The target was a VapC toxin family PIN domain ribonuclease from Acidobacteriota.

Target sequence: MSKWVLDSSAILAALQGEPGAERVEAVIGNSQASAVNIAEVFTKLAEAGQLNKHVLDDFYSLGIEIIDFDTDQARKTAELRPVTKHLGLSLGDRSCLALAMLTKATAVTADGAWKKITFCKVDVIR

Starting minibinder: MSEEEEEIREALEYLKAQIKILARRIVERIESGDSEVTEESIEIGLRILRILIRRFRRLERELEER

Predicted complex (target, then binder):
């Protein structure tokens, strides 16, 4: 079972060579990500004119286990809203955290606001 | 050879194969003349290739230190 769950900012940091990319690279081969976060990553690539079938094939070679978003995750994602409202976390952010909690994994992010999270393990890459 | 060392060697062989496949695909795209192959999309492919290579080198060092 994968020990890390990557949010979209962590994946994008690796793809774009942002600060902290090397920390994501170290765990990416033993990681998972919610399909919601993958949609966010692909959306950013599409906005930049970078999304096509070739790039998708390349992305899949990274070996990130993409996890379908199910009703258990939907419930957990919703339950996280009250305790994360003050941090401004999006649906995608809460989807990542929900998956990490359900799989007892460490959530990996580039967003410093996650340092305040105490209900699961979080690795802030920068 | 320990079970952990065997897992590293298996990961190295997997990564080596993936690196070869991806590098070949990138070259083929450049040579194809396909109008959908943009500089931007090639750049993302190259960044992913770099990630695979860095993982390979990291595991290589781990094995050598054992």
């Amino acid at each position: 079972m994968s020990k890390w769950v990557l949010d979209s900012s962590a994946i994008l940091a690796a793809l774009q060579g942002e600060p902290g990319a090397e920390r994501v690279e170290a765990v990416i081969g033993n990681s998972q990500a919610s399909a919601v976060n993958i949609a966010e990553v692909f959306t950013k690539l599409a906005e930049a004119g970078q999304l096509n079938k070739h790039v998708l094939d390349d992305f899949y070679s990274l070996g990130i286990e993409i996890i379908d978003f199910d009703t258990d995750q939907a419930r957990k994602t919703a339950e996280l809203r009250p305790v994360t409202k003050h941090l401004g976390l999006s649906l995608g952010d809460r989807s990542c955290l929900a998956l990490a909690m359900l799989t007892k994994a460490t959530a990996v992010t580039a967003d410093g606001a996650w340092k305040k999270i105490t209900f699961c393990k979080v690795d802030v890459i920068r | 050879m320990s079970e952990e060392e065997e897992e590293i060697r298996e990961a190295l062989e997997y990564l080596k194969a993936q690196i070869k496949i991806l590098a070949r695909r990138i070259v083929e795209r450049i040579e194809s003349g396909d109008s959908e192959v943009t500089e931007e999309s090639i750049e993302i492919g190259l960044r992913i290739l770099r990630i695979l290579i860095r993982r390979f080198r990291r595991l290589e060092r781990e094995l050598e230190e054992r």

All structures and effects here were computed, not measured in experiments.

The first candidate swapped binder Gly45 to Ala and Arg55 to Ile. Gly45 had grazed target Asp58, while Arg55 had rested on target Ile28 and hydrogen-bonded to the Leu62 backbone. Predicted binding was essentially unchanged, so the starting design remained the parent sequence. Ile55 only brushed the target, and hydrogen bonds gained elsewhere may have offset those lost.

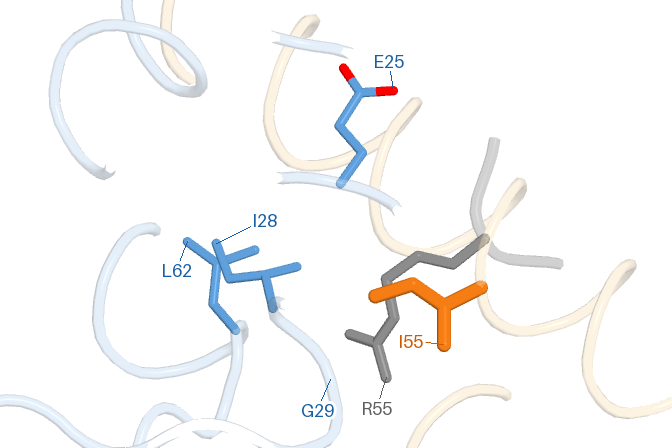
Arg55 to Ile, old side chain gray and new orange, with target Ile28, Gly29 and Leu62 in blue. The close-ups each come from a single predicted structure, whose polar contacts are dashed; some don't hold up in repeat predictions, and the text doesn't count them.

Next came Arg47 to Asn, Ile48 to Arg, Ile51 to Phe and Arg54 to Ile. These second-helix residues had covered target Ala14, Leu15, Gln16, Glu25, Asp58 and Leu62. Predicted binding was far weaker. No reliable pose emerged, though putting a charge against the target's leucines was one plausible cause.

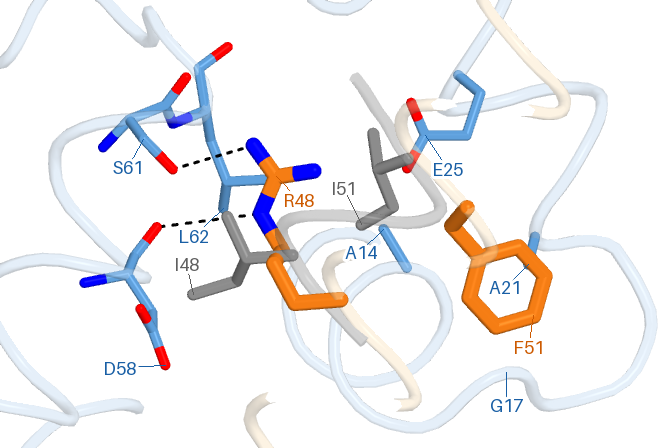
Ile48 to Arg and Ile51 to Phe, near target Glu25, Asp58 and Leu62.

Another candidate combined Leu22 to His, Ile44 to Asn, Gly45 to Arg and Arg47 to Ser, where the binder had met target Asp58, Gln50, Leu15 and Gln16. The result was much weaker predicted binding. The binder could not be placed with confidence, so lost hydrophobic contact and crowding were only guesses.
___
_Exercise aim_
Quote the lines above exactly, starting with the one that has "All structures and" and ending with the one that has "Arg55 to Ile, old"; drop the pictures and include nothing else.

_Result of this task_
All structures and effects here were computed, not measured in experiments.

The first candidate swapped binder Gly45 to Ala and Arg55 to Ile. Gly45 had grazed target Asp58, while Arg55 had rested on target Ile28 and hydrogen-bonded to the Leu62 backbone. Predicted binding was essentially unchanged, so the starting design remained the parent sequence. Ile55 only brushed the target, and hydrogen bonds gained elsewhere may have offset those lost.

Arg55 to Ile, old side chain gray and new orange, with target Ile28, Gly29 and Leu62 in blue. The close-ups each come from a single predicted structure, whose polar contacts are dashed; some don't hold up in repeat predictions, and the text doesn't count them.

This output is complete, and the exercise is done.